Permit phisher steals almost $1.4 million in frog tokens

An attacker using the permit phishing technique stole $1.39 million in tokens from an unsuspecting holder. The victim unknowingly signed a "Permit2" signature — a function intended to make crypto transactions smoother and less expensive, but one that also makes it possible for malicious actors to completely drain crypto wallets.

The attacker stole around $1.1 million of the cartoon frog-themed PEPE tokens, and another roughly $50,000 of the also cartoon frog-themed APU token.

Victim loses $11 million to permit phishing

A victim lost $11 million in Aave Ethereum (aEthMK) and Pendle USDe tokens after signing several permit phishing signatures.
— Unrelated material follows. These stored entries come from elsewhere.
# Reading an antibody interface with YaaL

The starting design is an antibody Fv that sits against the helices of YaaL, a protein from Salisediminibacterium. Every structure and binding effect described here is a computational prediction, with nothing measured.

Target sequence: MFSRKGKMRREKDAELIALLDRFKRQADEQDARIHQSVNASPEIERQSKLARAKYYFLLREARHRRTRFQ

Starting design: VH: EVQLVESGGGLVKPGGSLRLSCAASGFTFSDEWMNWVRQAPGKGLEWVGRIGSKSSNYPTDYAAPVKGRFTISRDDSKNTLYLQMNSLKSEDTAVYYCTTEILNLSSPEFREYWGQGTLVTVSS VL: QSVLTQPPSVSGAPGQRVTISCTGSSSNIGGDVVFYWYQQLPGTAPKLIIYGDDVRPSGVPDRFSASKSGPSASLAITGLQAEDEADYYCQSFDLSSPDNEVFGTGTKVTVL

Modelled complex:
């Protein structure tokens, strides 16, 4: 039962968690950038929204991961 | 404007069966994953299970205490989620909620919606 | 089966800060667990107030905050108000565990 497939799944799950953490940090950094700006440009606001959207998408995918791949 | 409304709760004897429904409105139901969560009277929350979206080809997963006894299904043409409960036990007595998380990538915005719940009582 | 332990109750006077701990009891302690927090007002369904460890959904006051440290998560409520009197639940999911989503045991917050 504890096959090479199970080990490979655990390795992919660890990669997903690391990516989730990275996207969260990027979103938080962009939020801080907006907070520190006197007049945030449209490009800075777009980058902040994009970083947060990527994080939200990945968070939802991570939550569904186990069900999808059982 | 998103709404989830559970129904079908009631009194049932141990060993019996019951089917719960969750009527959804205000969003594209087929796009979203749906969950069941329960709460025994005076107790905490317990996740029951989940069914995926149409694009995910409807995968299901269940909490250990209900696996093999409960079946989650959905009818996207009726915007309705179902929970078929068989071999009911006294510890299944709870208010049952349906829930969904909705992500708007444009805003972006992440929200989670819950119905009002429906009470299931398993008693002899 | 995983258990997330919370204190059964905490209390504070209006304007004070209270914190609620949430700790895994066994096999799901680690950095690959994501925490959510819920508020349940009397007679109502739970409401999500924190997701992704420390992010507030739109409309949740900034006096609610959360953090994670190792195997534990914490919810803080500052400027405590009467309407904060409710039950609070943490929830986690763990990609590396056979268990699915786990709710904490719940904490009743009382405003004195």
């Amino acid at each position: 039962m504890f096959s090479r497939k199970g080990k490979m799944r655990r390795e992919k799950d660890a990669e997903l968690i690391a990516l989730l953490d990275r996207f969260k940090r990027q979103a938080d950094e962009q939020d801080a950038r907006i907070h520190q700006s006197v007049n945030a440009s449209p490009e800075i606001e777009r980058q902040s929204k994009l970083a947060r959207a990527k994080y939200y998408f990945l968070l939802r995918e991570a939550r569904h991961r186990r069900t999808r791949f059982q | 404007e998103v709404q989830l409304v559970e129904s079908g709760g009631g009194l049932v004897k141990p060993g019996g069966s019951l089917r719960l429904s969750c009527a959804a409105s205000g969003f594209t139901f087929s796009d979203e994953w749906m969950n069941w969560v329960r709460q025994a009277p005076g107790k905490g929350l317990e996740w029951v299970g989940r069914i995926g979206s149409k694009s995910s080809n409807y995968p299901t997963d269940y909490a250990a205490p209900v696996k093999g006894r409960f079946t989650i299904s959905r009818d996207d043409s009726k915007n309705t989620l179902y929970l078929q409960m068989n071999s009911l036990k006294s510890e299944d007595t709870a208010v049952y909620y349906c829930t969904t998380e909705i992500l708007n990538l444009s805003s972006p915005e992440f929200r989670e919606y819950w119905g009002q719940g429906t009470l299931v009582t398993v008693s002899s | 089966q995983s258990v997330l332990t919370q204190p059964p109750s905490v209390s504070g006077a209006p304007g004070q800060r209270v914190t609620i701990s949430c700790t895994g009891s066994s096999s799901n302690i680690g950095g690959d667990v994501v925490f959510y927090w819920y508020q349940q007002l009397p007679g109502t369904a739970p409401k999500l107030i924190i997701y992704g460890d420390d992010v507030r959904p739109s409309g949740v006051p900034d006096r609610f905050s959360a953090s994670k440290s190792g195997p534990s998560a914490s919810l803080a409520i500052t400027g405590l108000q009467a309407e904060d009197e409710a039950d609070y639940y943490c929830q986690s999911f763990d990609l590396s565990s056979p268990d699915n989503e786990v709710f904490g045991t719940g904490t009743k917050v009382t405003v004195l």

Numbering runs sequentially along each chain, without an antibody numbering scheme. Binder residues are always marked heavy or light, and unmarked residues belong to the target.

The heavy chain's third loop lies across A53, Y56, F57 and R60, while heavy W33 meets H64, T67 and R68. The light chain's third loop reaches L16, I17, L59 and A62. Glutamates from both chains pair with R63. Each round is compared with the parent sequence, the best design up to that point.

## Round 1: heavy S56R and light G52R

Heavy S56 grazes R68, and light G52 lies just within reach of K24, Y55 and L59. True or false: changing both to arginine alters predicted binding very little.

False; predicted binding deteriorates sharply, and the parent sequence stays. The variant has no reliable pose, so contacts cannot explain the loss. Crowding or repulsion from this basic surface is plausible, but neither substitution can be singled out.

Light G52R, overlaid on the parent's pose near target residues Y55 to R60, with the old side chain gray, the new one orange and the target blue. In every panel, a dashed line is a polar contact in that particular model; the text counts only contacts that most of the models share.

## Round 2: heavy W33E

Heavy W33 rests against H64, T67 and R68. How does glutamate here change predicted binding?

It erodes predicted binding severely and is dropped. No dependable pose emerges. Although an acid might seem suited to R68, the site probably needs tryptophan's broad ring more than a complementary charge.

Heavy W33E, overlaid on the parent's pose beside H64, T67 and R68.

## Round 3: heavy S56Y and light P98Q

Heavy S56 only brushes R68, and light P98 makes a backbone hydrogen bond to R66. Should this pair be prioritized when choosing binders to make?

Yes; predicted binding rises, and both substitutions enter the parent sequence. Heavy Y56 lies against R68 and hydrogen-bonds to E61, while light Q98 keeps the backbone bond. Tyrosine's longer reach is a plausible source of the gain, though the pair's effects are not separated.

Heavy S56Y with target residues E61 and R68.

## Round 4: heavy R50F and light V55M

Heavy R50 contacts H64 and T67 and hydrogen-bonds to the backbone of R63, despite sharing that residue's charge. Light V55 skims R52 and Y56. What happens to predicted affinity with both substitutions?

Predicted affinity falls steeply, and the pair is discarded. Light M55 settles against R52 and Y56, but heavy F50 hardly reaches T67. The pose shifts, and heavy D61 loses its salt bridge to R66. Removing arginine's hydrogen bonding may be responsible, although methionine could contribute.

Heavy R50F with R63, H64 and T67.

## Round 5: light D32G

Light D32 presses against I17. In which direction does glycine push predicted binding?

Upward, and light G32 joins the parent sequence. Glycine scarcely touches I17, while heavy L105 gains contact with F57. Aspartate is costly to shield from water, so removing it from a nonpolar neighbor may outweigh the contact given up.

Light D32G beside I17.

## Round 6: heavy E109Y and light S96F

Permit phishing is a technique in which scammers convince a victim to sign a transaction that grants broad permissions, allowing the scammer to then drain assets from the wallets.

"The AI Protocol" burns tokens after holder suffers $4.3 million theft

Someone who held over 111.6 million ALI tokens from a project called The AI Protocol was phished by someone using a wallet drainer service using a permit phishing technique. The tokens were priced at around $4.3 million.

Blockchain sleuth zachxbt was able to coordinate with the project to organize a community governance vote to burn the stolen tokens before the attacker was able to cash out. Although this doesn't return the stolen funds to their original owner, it at least keeps the attacker from profiting.

NFT collector SOL Big Brain loses around $1.5 million to phishing scam

The NFT collector SOL Big Brain lost around $1.5 million in ETH, stablecoins, and the Gearbox token after being targeted in a phishing scam. The attacker apparently compromised a Telegram account belonging to a founder of a portfolio company, then used it to message SOL Big Brain to ask him to claim his vested tokens. SOL Big Brain double checked that the sender was indeed the founder of the company, and did as he was instructed.

However, the attacker had set up a contract which used permit phishing to drain SOL Big Brain's wallet. He lost $740,000 in stablecoins, $550,000 in ETH, and another $200,000 in the GEAR token.

"Today is a bad day," wrote SOL Big Brain on Twitter.

Individuals lose millions in "permit phishing" scams

Between March and April 2023, the Scam Sniffer organization has identified at least $7.7 million stolen by so-called "permit phishers". These attackers convince their victims to sign malicious crypto transactions that use the "permit" functionality, which allows the attackers to siphon funds from the crypto wallets. This type of attack has existed for over a year, but there have been some high-value instances of the attack lately.

On March 11, ScamSniffer tweeted that they had detected 162 instances of the scam, totaling almost $4 million stolen, over the prior two days. On March 24, an individual wallet lost $4 million. Similar attacks on April 19, April 21, and April 30 saw individual wallets lose $449,000, $1.04 million, and $2.28 million, respectively.